=== Section Start ===
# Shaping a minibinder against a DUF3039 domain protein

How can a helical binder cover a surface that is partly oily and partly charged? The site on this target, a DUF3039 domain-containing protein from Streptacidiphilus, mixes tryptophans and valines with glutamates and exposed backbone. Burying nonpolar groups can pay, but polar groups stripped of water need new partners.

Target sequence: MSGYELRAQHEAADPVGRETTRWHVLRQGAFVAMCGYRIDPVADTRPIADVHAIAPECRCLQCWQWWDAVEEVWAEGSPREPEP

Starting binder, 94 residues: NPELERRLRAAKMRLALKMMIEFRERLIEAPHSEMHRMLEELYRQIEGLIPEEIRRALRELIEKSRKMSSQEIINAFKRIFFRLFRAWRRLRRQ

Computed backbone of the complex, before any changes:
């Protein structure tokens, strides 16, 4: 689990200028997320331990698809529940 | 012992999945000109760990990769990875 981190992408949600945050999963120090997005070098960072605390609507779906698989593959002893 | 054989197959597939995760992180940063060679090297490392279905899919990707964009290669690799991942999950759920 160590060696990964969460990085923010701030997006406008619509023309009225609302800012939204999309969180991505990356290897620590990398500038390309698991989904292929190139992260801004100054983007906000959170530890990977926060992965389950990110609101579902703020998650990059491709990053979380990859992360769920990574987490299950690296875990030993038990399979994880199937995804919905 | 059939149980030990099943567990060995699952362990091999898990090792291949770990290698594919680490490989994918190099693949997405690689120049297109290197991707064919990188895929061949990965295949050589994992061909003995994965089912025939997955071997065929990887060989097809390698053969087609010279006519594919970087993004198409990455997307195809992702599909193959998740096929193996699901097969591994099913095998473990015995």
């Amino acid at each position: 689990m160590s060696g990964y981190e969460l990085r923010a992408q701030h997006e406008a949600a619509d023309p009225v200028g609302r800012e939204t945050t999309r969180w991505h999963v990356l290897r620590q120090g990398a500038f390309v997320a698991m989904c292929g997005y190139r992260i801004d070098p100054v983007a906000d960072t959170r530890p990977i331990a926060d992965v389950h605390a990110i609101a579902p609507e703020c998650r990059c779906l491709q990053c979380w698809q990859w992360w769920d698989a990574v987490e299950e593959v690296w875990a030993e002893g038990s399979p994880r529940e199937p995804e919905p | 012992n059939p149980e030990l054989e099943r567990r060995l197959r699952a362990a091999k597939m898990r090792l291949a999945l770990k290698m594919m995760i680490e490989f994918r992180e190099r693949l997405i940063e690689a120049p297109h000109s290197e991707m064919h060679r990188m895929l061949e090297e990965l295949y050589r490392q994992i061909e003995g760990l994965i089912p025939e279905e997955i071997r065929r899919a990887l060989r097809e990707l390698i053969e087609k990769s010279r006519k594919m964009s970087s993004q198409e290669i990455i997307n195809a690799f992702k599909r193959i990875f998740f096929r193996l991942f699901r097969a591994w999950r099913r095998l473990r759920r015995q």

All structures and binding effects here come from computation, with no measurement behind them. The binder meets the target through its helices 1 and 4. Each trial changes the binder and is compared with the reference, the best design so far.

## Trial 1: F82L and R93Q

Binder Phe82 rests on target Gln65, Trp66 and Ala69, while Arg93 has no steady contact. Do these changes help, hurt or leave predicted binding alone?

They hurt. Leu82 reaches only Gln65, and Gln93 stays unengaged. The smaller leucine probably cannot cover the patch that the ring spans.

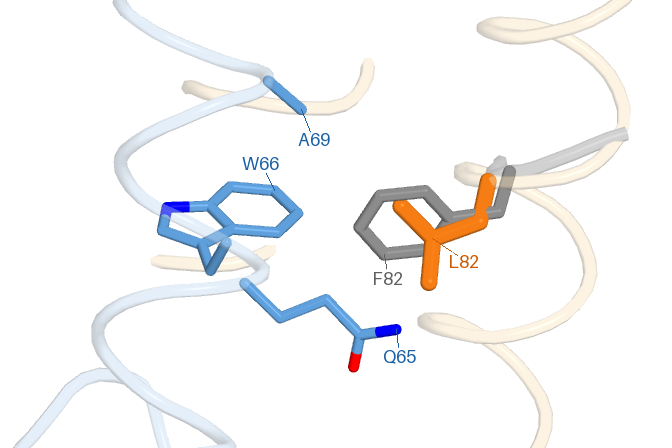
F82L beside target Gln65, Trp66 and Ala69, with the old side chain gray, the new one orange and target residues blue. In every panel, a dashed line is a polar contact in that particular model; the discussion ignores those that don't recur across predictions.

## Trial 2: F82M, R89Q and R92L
=== Section End ===
| The problem |
Reproduce the records in full, exactly as they appear, and show none of the pictures.

| Answer for the task |
# Shaping a minibinder against a DUF3039 domain protein

How can a helical binder cover a surface that is partly oily and partly charged? The site on this target, a DUF3039 domain-containing protein from Streptacidiphilus, mixes tryptophans and valines with glutamates and exposed backbone. Burying nonpolar groups can pay, but polar groups stripped of water need new partners.

Target sequence: MSGYELRAQHEAADPVGRETTRWHVLRQGAFVAMCGYRIDPVADTRPIADVHAIAPECRCLQCWQWWDAVEEVWAEGSPREPEP

Starting binder, 94 residues: NPELERRLRAAKMRLALKMMIEFRERLIEAPHSEMHRMLEELYRQIEGLIPEEIRRALRELIEKSRKMSSQEIINAFKRIFFRLFRAWRRLRRQ

Computed backbone of the complex, before any changes:
């Protein structure tokens, strides 16, 4: 689990200028997320331990698809529940 | 012992999945000109760990990769990875 981190992408949600945050999963120090997005070098960072605390609507779906698989593959002893 | 054989197959597939995760992180940063060679090297490392279905899919990707964009290669690799991942999950759920 160590060696990964969460990085923010701030997006406008619509023309009225609302800012939204999309969180991505990356290897620590990398500038390309698991989904292929190139992260801004100054983007906000959170530890990977926060992965389950990110609101579902703020998650990059491709990053979380990859992360769920990574987490299950690296875990030993038990399979994880199937995804919905 | 059939149980030990099943567990060995699952362990091999898990090792291949770990290698594919680490490989994918190099693949997405690689120049297109290197991707064919990188895929061949990965295949050589994992061909003995994965089912025939997955071997065929990887060989097809390698053969087609010279006519594919970087993004198409990455997307195809992702599909193959998740096929193996699901097969591994099913095998473990015995």
């Amino acid at each position: 689990m160590s060696g990964y981190e969460l990085r923010a992408q701030h997006e406008a949600a619509d023309p009225v200028g609302r800012e939204t945050t999309r969180w991505h999963v990356l290897r620590q120090g990398a500038f390309v997320a698991m989904c292929g997005y190139r992260i801004d070098p100054v983007a906000d960072t959170r530890p990977i331990a926060d992965v389950h605390a990110i609101a579902p609507e703020c998650r990059c779906l491709q990053c979380w698809q990859w992360w769920d698989a990574v987490e299950e593959v690296w875990a030993e002893g038990s399979p994880r529940e199937p995804e919905p | 012992n059939p149980e030990l054989e099943r567990r060995l197959r699952a362990a091999k597939m898990r090792l291949a999945l770990k290698m594919m995760i680490e490989f994918r992180e190099r693949l997405i940063e690689a120049p297109h000109s290197e991707m064919h060679r990188m895929l061949e090297e990965l295949y050589r490392q994992i061909e003995g760990l994965i089912p025939e279905e997955i071997r065929r899919a990887l060989r097809e990707l390698i053969e087609k990769s010279r006519k594919m964009s970087s993004q198409e290669i990455i997307n195809a690799f992702k599909r193959i990875f998740f096929r193996l991942f699901r097969a591994w999950r099913r095998l473990r759920r015995q």

All structures and binding effects here come from computation, with no measurement behind them. The binder meets the target through its helices 1 and 4. Each trial changes the binder and is compared with the reference, the best design so far.

## Trial 1: F82L and R93Q

Binder Phe82 rests on target Gln65, Trp66 and Ala69, while Arg93 has no steady contact. Do these changes help, hurt or leave predicted binding alone?

They hurt. Leu82 reaches only Gln65, and Gln93 stays unengaged. The smaller leucine probably cannot cover the patch that the ring spans.

F82L beside target Gln65, Trp66 and Ala69, with the old side chain gray, the new one orange and target residues blue. In every panel, a dashed line is a polar contact in that particular model; the discussion ignores those that don't recur across predictions.

## Trial 2: F82M, R89Q and R92L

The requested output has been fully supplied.